Update: As Dave Anderson points out in the comments below, HDMI connections carry both audio and video in one cable, so you have no choice but to send audio and video to the AVR in that case, unless the source device has two HDMI outputs. And other than using multiple analog cables, HDMI is the only way to get the highest-quality audio into the AVR, which is a good reason to choose this approach.
It's So Refreshing
If television signals in the US are either 30fps (okay, 29.97fps) or 24fps in the case of Blu-ray movies, why the fixation on flat-panel refresh rates? I understand that 3D needs 240Hz to essentially interleave the left and right perspectives in an otherwise "normal" 120Hz display, but what's the science and/or math behind needing to display a frame four times in 1/30th of a second (120Hz display rate / 30fps)?

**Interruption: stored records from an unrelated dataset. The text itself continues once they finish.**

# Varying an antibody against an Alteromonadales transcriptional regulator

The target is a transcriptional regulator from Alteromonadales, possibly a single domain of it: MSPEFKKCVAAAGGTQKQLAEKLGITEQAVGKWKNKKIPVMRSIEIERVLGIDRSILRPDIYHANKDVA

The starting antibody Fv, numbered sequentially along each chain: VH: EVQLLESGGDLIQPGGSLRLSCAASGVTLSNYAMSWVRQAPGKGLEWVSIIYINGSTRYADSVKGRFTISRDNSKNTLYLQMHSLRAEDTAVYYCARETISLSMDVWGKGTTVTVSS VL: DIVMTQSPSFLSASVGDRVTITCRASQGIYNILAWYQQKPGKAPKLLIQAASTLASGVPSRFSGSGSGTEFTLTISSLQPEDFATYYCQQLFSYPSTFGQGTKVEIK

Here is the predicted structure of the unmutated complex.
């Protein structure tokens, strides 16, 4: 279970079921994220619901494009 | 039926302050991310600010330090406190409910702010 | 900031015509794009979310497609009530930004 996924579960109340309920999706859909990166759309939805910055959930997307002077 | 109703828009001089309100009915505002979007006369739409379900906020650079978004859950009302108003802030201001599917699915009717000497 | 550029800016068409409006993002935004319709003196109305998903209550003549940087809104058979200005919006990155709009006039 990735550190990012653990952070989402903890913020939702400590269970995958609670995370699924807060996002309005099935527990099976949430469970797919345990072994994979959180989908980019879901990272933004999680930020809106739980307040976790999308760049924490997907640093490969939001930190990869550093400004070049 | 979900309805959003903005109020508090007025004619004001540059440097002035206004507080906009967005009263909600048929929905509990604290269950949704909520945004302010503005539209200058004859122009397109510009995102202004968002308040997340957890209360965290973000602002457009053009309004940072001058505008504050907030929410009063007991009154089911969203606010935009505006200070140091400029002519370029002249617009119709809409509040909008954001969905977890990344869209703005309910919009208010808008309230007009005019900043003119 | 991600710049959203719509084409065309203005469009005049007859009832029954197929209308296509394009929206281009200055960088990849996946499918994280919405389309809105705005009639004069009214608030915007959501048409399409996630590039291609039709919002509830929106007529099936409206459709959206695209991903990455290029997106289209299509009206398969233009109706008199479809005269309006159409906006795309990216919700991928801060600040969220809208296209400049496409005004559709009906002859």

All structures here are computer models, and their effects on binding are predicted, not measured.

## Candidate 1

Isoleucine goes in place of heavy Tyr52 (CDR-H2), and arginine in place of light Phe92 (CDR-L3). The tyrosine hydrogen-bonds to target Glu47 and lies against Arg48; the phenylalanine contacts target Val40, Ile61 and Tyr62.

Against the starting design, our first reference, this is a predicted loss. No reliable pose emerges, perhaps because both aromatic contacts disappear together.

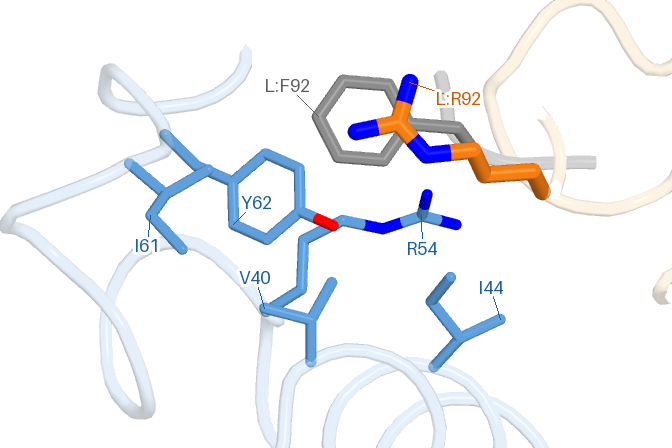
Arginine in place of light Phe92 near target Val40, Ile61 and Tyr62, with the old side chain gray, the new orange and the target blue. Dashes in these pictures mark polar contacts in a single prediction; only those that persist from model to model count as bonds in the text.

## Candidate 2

First of all, while it is technically correct that US broadcast TV can be characterized as 30fps (frames per second), it is more accurate to say it is sent at a rate of 60 interlaced fields per second, and when the TV deinterlaces that signal, the result is 60 frames per second. Why isn't the result 30 frames per second? There are several reasons that are too complicated to get into here.
Now, on to your question. The high frame rates to which you refer apply only to LCD-based flat panels, not plasmas. These high rates are designed to address the problem of motion blur in LCD TVs, and they are accompanied by a process called frame interpolation. Between each consecutive pair of deinterlaced frames, the TV creates new frames in which moving objects are placed where they would be if the camera had caught them at the higher frame rate to begin with.
With an interlaced input, a 120Hz TV creates one new frame between each pair of deinterlaced frames, while a 240Hz TV creates three new frames between each pair of deinterlaced frames. (Remember that there are 60 deinterlaced frames per second, not 30.) With a Blu-ray movie at 24p (24fps progressive), a 120Hz TV creates four new frames and a 240Hz set creates nine new frames between each pair of incoming frames.
Of course, nothing is free, and the process of frame interpolation causes its own problems. Primary among them is that it imparts a "video" look to movie content, to which many viewers object. Fortunately, frame interpolation can be disabled, but then each incoming frame is simply repeated as you note, which does nothing to improve motion blur. (In this case, each deinterlaced broadcast frame is displayed twice on a 120Hz set, not four times as you state.) Plasmas have no need for frame interpolation because their pixels respond to changes to brightness and color much faster than LCD pixels.